Stored records:

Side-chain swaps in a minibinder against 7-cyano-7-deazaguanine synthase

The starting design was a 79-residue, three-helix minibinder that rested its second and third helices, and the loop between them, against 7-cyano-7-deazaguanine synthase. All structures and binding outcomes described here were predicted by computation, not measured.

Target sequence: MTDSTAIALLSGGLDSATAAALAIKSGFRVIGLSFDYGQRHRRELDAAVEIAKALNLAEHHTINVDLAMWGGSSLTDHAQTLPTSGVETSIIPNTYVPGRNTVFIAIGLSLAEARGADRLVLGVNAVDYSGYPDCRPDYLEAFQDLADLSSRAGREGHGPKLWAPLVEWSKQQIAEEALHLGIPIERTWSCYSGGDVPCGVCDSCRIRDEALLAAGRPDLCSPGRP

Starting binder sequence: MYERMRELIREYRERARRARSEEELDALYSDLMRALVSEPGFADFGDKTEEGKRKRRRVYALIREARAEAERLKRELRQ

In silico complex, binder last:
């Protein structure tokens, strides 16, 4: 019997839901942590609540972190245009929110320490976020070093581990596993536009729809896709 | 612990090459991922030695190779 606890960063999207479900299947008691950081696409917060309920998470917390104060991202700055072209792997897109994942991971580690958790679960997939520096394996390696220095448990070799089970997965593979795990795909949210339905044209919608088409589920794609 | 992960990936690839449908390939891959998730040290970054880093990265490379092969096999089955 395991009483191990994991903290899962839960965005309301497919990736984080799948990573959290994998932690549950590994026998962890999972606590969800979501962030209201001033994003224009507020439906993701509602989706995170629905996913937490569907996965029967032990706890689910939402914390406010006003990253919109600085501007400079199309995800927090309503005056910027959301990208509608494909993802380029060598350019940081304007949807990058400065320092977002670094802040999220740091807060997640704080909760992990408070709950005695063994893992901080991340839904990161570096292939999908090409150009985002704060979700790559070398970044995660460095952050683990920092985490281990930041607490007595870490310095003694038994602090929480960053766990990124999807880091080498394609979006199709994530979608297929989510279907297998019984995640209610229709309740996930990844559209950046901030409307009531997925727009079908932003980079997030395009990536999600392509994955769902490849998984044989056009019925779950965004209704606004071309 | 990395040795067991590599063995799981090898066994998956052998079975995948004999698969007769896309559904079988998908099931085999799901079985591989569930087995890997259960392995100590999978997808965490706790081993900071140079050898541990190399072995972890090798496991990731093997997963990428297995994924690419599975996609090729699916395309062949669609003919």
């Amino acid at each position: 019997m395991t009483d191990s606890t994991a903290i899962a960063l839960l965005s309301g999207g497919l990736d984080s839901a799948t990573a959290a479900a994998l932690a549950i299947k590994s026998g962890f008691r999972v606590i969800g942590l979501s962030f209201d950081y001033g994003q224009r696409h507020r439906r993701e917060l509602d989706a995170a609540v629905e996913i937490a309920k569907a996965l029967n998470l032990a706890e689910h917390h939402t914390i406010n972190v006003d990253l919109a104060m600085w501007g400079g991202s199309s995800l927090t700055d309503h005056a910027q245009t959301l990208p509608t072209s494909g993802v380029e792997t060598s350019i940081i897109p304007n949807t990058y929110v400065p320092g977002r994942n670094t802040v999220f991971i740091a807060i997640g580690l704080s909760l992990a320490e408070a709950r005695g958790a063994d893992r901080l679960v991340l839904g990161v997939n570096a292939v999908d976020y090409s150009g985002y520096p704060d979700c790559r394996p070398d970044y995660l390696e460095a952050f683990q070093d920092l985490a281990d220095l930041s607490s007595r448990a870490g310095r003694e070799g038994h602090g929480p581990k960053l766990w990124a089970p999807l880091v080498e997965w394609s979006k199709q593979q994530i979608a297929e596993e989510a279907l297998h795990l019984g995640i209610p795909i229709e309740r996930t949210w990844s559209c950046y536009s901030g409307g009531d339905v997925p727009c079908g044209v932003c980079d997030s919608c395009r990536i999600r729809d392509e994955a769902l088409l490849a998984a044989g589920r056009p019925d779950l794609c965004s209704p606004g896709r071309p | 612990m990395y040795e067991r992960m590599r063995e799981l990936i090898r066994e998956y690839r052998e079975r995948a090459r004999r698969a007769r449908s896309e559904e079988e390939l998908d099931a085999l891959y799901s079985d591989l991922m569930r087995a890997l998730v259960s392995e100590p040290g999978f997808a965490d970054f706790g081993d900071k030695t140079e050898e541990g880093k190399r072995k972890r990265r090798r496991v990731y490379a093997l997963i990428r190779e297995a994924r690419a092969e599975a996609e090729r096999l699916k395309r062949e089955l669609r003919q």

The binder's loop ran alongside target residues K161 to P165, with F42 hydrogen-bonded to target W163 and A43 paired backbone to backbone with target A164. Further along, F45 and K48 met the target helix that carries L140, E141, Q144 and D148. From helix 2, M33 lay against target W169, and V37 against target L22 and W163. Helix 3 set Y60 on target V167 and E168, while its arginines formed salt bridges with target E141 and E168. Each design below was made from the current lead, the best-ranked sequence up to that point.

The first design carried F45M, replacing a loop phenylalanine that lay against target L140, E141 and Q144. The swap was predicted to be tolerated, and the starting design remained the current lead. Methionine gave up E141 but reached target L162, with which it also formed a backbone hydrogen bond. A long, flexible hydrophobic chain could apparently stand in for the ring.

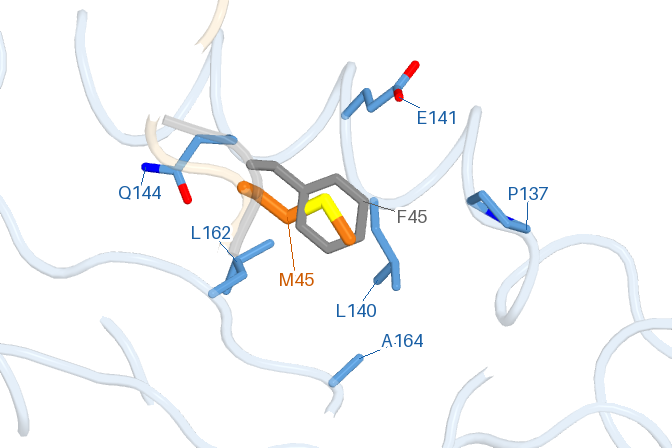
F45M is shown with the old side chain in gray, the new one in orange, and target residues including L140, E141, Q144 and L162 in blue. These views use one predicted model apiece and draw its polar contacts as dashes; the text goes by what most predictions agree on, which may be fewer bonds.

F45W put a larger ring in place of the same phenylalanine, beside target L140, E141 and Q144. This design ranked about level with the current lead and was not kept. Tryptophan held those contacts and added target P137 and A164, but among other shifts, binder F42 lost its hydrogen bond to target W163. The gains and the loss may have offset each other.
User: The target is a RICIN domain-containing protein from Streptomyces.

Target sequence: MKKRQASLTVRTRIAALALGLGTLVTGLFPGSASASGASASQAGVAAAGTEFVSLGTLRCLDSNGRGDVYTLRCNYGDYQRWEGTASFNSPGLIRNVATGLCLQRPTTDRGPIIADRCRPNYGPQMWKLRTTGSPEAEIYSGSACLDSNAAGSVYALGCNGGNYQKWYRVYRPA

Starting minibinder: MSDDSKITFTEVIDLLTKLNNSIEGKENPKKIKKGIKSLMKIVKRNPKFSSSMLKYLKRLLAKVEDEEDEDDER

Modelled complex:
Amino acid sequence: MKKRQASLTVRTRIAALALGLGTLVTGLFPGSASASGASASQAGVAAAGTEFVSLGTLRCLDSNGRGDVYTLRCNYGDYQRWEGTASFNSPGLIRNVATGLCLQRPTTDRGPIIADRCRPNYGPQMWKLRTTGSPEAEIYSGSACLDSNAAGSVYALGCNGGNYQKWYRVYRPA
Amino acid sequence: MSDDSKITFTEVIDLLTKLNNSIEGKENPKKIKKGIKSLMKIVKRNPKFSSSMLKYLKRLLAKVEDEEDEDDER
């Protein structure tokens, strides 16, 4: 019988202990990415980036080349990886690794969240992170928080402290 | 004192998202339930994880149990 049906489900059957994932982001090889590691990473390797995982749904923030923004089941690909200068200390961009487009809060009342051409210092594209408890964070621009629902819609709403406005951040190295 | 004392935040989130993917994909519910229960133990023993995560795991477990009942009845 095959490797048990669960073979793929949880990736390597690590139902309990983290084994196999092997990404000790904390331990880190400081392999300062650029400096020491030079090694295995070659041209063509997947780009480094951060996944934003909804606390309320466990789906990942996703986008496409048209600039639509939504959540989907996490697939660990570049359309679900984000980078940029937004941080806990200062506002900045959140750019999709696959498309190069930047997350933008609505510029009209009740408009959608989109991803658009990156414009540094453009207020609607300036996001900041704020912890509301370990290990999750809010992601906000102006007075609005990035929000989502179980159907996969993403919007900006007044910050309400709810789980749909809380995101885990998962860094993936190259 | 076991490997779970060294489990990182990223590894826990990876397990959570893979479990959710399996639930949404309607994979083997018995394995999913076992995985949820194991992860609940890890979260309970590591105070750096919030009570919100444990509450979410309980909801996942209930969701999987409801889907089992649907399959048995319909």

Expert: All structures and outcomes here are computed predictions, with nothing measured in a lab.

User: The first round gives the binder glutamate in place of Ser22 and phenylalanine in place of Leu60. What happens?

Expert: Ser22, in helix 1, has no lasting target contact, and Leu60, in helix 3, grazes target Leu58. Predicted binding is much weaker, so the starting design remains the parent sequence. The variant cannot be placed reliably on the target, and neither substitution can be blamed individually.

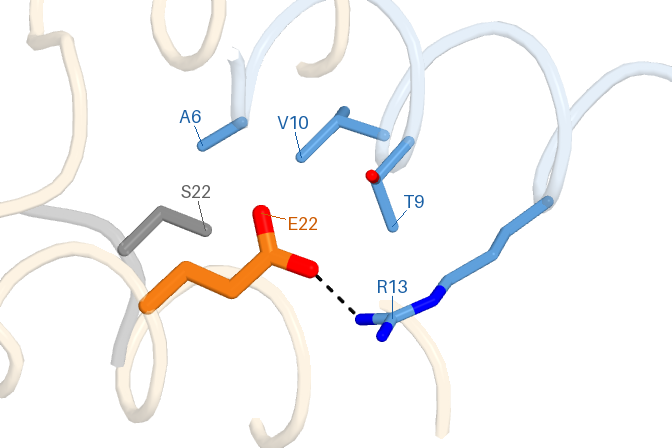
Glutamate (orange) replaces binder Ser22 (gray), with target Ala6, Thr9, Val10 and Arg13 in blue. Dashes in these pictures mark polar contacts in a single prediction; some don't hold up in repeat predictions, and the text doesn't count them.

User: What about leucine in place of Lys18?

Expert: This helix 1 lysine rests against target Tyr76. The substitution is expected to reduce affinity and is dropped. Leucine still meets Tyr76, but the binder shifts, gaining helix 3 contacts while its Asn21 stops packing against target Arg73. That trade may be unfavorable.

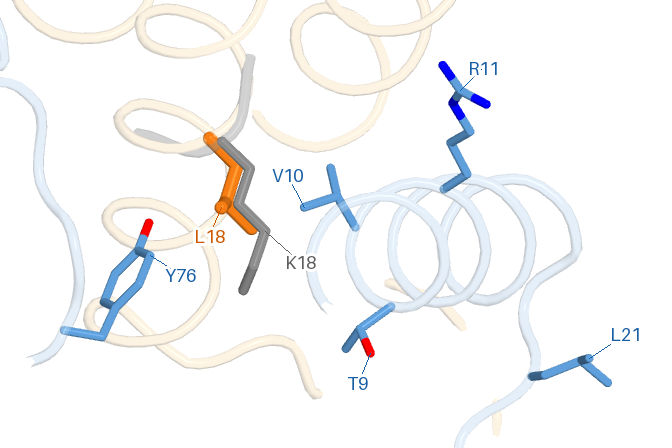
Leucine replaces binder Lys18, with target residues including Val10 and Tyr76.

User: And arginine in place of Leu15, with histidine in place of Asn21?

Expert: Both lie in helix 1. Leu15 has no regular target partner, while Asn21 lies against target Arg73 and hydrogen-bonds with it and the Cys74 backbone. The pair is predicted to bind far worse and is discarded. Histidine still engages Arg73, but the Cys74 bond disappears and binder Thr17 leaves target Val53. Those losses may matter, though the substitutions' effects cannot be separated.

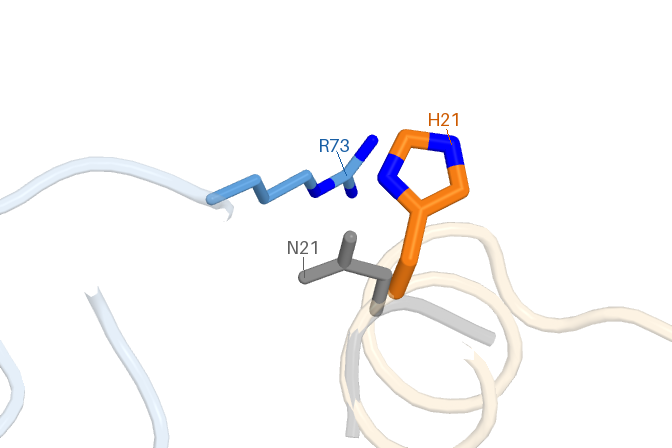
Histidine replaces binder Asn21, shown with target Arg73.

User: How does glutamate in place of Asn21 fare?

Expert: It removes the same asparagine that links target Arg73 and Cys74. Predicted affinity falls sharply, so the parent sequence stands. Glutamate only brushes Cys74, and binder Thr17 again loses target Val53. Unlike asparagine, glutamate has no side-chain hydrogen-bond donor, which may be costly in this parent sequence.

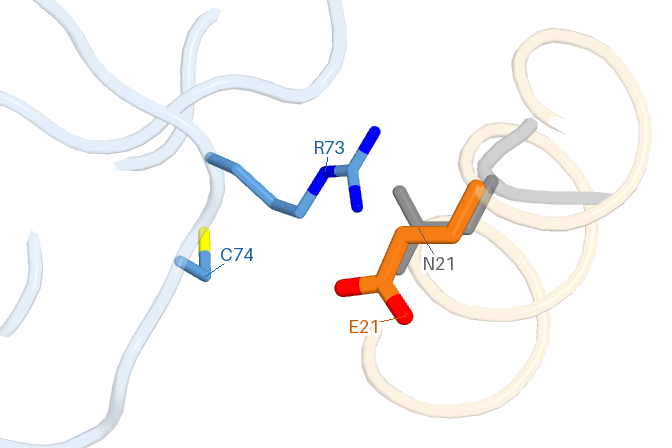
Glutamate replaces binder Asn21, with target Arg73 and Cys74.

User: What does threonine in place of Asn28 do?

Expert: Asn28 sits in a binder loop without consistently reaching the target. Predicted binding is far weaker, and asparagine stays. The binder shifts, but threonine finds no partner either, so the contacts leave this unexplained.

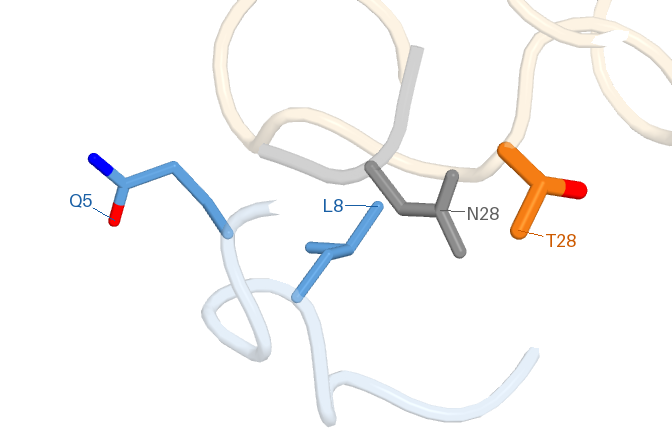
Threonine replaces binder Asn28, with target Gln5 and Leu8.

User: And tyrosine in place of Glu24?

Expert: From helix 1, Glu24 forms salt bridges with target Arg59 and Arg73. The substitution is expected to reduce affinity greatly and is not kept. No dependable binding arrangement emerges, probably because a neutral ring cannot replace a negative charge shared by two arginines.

_Task to complete_
The number of lines in the data holding the string "complex" is the whole answer.

_Solved problem_
2